For instance it seems to me that you have those that are elderly and ill seem to be placed in these facilities who are about to pass and you are wondering if this is a nursing home drive through service? Then you have those with terminal illnesses who are still trying to battle their illness and haven't given up on their lives yet but have no choice because there aren't adequate facilities to have them at home or they require a pain management relief which isn't provided at your garden variety public or private hospital, therefore the policy of the public health system is to dump them into a Palliative Care facility/hospice.

This can't seriously be psychologically good for these type of patients. Imagine having a terminal illness and a will to still live? You are still in control of your mind but may have physical limitations and you are forced into sharing a ward and witnessing the public deaths of others? Not only does the person dying before your very eyes lose their own dignity and privacy as a person, but you have to feel their pain and their indignity also? It's very confronting and seems to prolong your own agony. I could only imagine it would feel like dying countless of times.

And please don't give me the well "nurses and doctors see it all the time". Sure they do, they are trained and paid to do this, but they aren't dying themselves, they go home to their comfortable lives knowing they have their health and families. They go home to forget about it. But when its you or loved one seeing this day in and day out, It would be psychologically devastating, and feeling this sort of depression, it would only exacerbate and be deterimental to your own condition.

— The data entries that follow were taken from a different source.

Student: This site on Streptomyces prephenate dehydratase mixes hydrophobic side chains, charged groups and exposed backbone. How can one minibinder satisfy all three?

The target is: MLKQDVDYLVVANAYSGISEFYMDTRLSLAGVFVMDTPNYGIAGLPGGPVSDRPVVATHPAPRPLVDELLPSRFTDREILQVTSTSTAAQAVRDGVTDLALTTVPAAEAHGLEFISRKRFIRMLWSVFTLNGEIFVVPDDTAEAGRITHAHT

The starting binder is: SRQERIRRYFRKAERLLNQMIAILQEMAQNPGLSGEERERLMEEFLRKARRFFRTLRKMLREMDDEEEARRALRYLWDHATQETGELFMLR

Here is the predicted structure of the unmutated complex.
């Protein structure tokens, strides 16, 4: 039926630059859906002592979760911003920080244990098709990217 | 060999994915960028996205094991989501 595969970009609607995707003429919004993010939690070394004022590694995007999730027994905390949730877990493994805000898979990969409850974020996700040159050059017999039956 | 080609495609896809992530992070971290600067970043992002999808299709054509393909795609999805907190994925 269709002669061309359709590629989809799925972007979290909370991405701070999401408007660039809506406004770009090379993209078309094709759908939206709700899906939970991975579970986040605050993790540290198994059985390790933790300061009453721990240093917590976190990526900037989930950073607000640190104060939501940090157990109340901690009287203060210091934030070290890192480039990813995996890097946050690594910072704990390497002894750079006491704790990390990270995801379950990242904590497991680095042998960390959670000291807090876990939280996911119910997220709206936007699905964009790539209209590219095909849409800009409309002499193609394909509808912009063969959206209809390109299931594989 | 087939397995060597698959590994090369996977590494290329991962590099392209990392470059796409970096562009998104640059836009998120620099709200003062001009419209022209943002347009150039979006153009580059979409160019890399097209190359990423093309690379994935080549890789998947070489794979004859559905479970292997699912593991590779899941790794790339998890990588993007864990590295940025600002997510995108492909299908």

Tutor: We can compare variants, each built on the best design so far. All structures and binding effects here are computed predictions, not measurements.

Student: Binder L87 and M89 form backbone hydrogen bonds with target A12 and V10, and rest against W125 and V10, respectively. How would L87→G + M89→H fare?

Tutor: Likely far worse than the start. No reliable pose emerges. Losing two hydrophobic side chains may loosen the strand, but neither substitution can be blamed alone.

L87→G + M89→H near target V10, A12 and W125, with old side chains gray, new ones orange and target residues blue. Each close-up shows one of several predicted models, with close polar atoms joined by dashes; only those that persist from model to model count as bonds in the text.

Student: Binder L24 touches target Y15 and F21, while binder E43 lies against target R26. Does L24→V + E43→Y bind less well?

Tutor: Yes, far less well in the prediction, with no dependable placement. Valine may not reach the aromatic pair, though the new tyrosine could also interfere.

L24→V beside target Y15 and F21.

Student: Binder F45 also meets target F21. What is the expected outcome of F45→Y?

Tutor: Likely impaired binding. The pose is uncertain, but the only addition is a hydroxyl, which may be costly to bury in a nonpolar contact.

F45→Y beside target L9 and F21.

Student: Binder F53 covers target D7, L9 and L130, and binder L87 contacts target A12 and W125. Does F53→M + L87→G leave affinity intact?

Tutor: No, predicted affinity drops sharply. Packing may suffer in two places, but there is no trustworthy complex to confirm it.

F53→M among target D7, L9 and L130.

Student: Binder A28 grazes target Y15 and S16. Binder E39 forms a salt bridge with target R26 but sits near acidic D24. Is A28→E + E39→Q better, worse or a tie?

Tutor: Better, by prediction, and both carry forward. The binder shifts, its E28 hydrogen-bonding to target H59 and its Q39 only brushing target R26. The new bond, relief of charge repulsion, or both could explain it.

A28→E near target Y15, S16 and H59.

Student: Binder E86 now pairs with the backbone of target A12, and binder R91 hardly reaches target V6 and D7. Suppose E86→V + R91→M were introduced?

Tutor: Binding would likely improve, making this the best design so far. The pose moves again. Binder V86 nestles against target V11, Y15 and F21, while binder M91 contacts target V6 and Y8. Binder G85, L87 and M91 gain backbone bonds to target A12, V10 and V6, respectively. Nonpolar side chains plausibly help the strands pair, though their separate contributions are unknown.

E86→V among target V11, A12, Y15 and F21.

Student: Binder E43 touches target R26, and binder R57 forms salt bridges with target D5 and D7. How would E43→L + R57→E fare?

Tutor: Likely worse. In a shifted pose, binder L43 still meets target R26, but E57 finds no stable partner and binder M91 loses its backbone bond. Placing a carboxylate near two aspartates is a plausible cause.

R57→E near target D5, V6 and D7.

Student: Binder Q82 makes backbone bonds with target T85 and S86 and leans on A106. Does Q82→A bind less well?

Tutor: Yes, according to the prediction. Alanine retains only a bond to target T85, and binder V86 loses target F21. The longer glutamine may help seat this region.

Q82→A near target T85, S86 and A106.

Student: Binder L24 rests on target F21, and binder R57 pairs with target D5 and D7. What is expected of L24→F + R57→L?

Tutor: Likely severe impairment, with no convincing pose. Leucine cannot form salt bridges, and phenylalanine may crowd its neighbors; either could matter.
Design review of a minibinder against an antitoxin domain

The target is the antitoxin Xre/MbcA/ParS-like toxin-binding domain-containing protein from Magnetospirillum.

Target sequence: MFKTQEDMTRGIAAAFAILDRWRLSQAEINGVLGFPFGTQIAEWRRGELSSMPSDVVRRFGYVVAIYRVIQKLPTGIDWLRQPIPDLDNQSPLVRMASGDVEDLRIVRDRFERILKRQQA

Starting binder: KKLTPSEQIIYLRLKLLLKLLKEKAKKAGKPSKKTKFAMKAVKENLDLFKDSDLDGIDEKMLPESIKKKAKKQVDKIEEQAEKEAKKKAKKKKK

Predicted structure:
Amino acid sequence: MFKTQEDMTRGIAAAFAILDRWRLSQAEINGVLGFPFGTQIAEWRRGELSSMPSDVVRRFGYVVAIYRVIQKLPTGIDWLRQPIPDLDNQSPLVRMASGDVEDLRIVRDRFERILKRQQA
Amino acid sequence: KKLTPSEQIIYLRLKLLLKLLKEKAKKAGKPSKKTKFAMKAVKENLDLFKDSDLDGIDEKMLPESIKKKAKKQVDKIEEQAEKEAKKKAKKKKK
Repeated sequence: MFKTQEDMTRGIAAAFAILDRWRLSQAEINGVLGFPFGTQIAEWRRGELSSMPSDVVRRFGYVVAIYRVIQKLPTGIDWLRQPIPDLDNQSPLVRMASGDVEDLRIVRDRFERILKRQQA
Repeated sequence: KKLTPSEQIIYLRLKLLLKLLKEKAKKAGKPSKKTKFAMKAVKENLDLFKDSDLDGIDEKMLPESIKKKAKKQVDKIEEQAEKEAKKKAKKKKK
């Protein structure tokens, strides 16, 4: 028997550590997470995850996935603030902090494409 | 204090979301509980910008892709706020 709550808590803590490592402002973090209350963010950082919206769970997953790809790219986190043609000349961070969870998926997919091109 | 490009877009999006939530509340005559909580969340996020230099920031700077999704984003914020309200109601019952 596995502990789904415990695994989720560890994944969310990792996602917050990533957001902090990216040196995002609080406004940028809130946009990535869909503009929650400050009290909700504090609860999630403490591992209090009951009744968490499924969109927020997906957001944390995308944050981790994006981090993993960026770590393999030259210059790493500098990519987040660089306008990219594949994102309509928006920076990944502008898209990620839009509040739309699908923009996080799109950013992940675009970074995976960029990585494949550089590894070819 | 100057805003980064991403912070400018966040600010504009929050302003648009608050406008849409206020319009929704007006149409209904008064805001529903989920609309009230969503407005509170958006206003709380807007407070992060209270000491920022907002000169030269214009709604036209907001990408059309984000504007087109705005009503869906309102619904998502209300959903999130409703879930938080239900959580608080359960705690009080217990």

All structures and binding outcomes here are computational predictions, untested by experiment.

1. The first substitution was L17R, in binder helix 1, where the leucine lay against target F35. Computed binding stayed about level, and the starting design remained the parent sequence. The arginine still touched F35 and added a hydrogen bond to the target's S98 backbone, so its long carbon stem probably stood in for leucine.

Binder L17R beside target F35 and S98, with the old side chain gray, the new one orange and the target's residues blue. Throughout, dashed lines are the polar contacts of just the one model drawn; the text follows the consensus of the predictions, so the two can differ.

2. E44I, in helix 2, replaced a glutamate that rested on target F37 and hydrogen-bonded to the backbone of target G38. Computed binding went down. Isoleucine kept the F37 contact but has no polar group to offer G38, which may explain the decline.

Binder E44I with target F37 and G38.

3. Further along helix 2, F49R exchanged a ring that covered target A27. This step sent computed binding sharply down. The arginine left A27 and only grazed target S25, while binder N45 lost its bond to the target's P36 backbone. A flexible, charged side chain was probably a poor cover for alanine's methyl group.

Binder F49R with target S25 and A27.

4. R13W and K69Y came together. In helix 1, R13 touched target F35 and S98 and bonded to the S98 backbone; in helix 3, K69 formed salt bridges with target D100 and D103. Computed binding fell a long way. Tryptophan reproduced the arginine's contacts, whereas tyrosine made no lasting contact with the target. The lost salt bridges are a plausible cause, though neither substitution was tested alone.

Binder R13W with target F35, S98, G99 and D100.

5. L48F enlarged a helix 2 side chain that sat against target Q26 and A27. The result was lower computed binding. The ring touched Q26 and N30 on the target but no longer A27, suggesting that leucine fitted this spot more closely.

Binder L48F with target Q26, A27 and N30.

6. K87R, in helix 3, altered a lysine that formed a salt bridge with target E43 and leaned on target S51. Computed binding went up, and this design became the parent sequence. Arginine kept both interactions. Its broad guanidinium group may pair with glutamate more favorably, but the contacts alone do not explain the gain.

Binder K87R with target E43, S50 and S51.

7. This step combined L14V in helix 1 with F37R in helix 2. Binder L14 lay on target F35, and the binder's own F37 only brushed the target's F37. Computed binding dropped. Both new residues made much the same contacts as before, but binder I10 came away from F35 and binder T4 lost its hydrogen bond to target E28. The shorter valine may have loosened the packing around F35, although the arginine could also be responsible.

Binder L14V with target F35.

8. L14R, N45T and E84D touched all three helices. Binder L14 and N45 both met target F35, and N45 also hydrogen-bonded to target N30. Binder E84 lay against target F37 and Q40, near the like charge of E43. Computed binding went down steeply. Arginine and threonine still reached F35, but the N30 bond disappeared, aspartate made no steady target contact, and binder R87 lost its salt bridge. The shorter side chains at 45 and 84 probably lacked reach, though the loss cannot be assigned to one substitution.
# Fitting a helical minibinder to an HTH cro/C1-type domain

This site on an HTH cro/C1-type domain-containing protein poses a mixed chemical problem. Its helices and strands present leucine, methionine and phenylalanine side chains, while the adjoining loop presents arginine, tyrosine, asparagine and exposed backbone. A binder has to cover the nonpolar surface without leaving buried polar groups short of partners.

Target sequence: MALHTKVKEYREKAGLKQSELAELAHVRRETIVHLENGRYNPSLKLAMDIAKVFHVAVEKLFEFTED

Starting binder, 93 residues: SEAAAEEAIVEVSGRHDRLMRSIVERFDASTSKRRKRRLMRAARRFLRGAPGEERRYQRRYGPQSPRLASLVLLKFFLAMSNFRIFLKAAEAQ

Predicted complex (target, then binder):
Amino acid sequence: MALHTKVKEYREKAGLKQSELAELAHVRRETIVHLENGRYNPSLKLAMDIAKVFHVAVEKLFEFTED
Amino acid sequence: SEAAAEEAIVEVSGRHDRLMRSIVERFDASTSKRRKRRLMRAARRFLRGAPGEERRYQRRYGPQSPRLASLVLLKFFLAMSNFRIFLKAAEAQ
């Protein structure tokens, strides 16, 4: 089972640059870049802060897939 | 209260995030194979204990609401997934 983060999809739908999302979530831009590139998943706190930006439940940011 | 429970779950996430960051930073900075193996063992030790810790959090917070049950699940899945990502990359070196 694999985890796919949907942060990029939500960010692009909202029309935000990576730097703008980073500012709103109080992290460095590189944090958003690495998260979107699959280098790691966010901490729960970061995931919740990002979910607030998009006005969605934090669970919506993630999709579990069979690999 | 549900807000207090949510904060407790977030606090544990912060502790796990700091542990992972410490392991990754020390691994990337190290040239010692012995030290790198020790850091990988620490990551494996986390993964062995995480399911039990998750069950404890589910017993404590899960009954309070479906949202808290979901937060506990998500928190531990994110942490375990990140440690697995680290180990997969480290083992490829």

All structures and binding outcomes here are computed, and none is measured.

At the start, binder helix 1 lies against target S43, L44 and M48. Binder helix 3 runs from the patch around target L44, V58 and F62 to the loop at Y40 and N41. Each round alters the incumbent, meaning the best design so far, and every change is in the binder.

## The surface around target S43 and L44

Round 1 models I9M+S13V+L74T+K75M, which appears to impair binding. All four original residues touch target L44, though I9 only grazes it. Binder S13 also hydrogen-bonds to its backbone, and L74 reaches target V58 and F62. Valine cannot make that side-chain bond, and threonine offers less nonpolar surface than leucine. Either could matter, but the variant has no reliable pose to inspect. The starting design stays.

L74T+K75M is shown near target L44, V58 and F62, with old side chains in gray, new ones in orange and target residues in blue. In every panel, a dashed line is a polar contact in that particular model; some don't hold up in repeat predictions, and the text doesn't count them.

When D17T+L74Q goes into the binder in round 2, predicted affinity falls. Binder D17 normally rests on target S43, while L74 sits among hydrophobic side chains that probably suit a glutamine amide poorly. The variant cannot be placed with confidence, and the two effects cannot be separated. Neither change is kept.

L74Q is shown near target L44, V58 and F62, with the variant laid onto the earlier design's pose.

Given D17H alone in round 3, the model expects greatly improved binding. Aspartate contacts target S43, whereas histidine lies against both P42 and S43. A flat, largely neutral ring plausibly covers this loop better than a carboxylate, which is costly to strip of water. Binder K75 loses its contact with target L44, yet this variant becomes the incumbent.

It seems the feelings of those going through this are second place to the issues of lack of funding, not enough experienced staff, nurses, and very few doctors whom main concern is to prescribe morphine and then their role is done. Palliative care is to provide comfort and pain relief. But does it really? Is changing the diaper of an incontinent patient really caring? How would this comfort a patient knowing why they are in this morbid atmopshere when they are glued to their bed waiting for death and watching the deaths of others? In fact I would begger to differ on the definition of caring in a palliative care setting from my own experiences.

It seems like the terminally ill and elderly are written off and are left to hide from those the medical profession have deemed incurable from society in a geriatric hospice. You're a social leper.

It seems the terminallly ill aren't encouraged to live the rest of their lives as well as they can, When you are cut off from society, you are no longer included or encouraged into society? Palliative Care facilities don't encourage nor do they give hope to those the most vunerable in society. It's all about waiting to die and changing the sheets of the bed for the next victim.

It's no coincidence that terminal patients who are admitted into these facilities deterioate quickly. In a week a patient who could use a walking frame to walk and who could feed himself can a week later, sleep the entire day, need someone to help him eat and is told they cannot leave their own bed. How can one in this setting possibly try and live as well as they can with the little time they have left?

It seems the psychology is that these people are encouraged to depend on and in most cases lacklustre staff or student nurses on medication, being able to go to the toilet and their very own existance on these people, this way they are easily manipulated and taken care of in nursing terms. They lose themselves to another and aren't given the opportunity to truly live the best they can in the sunset of their lives.